■ **Problem to work on**
Look below for the lines from the one with "The target is" to the one with "structure tokens, strides", and copy exactly those lines, both ends included.

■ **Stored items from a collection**
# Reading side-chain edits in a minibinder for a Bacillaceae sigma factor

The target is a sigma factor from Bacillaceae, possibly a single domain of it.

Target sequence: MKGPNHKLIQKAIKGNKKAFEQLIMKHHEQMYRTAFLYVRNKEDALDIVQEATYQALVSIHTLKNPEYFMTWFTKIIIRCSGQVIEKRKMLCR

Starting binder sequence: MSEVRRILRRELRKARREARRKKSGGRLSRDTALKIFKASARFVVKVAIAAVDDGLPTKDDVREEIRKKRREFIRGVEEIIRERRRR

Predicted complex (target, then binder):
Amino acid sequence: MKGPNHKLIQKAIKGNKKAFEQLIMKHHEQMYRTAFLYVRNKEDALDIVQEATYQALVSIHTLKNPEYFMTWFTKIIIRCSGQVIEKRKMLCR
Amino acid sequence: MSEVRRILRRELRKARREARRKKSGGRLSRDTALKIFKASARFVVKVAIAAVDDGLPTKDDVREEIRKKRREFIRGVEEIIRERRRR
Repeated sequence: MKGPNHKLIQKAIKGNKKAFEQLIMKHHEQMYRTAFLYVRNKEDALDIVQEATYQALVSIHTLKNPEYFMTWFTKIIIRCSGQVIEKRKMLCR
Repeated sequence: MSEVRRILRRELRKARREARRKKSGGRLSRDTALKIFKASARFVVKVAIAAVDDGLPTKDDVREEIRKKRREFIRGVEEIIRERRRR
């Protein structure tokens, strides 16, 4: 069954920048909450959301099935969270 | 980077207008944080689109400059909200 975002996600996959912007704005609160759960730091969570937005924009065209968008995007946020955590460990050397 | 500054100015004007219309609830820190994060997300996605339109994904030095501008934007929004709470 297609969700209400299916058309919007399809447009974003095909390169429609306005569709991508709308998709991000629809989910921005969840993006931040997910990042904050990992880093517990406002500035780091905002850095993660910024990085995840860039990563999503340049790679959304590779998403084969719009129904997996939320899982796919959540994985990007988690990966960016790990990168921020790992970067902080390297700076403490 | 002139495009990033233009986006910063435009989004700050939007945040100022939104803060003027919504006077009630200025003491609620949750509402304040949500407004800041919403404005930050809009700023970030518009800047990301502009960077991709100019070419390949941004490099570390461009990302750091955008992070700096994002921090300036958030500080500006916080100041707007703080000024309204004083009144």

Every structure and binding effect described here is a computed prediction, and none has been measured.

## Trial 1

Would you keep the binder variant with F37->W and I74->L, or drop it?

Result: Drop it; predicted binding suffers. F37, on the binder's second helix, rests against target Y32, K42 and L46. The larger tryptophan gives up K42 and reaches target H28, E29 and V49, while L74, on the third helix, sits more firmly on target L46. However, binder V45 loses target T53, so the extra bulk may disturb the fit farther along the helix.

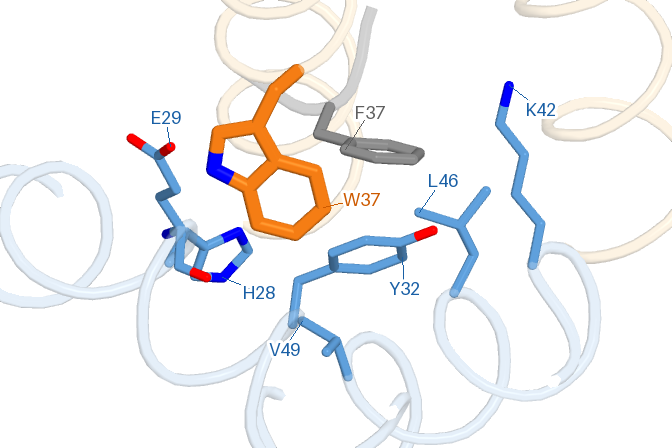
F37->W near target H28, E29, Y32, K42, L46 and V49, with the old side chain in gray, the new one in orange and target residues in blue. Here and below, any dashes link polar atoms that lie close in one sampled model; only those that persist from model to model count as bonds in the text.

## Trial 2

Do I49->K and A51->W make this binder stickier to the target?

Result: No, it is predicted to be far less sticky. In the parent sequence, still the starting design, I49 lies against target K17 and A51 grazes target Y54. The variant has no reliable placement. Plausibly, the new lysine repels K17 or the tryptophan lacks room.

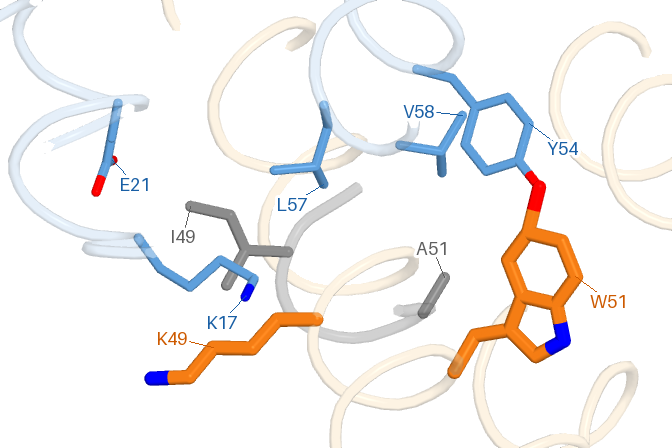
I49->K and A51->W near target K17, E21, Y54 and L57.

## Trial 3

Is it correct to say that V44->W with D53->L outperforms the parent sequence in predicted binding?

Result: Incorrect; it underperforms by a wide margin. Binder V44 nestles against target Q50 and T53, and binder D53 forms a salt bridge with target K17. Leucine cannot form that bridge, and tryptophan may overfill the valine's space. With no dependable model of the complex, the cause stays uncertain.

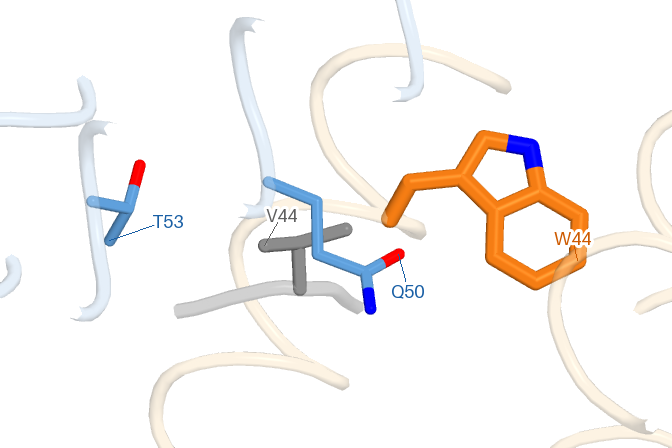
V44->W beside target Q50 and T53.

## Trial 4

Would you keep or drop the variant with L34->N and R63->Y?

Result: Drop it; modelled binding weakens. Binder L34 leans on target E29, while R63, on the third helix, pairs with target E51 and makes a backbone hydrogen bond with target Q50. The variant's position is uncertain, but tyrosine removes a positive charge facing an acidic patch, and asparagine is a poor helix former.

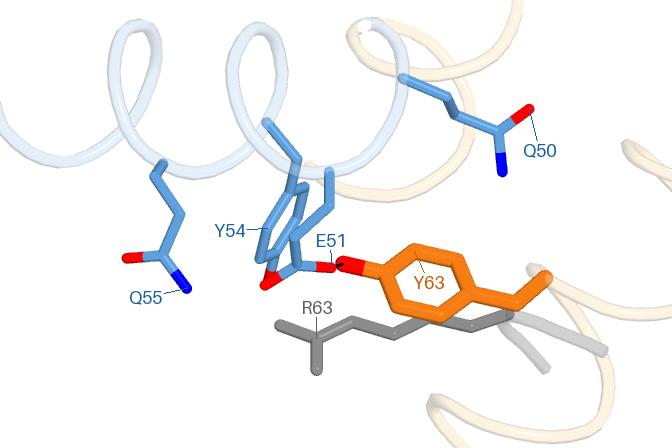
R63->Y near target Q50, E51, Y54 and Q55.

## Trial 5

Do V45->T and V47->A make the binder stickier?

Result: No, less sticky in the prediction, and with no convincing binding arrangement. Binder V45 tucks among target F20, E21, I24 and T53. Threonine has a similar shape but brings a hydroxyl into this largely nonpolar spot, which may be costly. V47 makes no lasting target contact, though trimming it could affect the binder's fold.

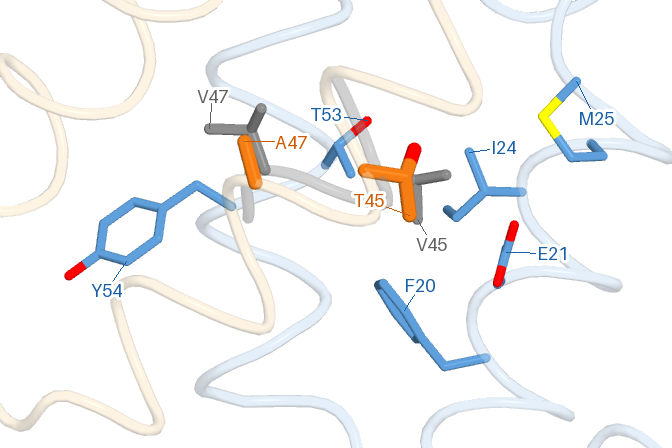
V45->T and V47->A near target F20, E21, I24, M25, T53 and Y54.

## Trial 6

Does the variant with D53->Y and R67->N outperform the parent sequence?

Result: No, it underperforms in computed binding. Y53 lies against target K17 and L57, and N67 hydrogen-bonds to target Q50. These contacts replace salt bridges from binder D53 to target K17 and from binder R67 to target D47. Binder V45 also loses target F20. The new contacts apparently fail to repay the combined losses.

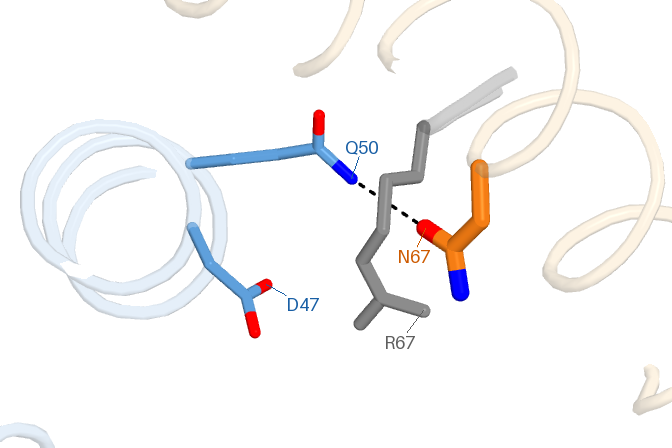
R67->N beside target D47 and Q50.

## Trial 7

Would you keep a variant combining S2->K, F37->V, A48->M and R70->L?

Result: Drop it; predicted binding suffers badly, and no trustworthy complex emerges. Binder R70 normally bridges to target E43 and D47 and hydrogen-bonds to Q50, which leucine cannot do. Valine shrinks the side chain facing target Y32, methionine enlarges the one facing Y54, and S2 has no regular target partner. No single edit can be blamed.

■ **Response area**
The target is a sigma factor from Bacillaceae, possibly a single domain of it.

Target sequence: MKGPNHKLIQKAIKGNKKAFEQLIMKHHEQMYRTAFLYVRNKEDALDIVQEATYQALVSIHTLKNPEYFMTWFTKIIIRCSGQVIEKRKMLCR

Starting binder sequence: MSEVRRILRRELRKARREARRKKSGGRLSRDTALKIFKASARFVVKVAIAAVDDGLPTKDDVREEIRKKRREFIRGVEEIIRERRRR

Predicted complex (target, then binder):
Amino acid sequence: MKGPNHKLIQKAIKGNKKAFEQLIMKHHEQMYRTAFLYVRNKEDALDIVQEATYQALVSIHTLKNPEYFMTWFTKIIIRCSGQVIEKRKMLCR
Amino acid sequence: MSEVRRILRRELRKARREARRKKSGGRLSRDTALKIFKASARFVVKVAIAAVDDGLPTKDDVREEIRKKRREFIRGVEEIIRERRRR
Repeated sequence: MKGPNHKLIQKAIKGNKKAFEQLIMKHHEQMYRTAFLYVRNKEDALDIVQEATYQALVSIHTLKNPEYFMTWFTKIIIRCSGQVIEKRKMLCR
Repeated sequence: MSEVRRILRRELRKARREARRKKSGGRLSRDTALKIFKASARFVVKVAIAAVDDGLPTKDDVREEIRKKRREFIRGVEEIIRERRRR
């Protein structure tokens, strides 16, 4: 069954920048909450959301099935969270 | 980077207008944080689109400059909200 975002996600996959912007704005609160759960730091969570937005924009065209968008995007946020955590460990050397 | 500054100015004007219309609830820190994060997300996605339109994904030095501008934007929004709470 297609969700209400299916058309919007399809447009974003095909390169429609306005569709991508709308998709991000629809989910921005969840993006931040997910990042904050990992880093517990406002500035780091905002850095993660910024990085995840860039990563999503340049790679959304590779998403084969719009129904997996939320899982796919959540994985990007988690990966960016790990990168921020790992970067902080390297700076403490 | 002139495009990033233009986006910063435009989004700050939007945040100022939104803060003027919504006077009630200025003491609620949750509402304040949500407004800041919403404005930050809009700023970030518009800047990301502009960077991709100019070419390949941004490099570390461009990302750091955008992070700096994002921090300036958030500080500006916080100041707007703080000024309204004083009144």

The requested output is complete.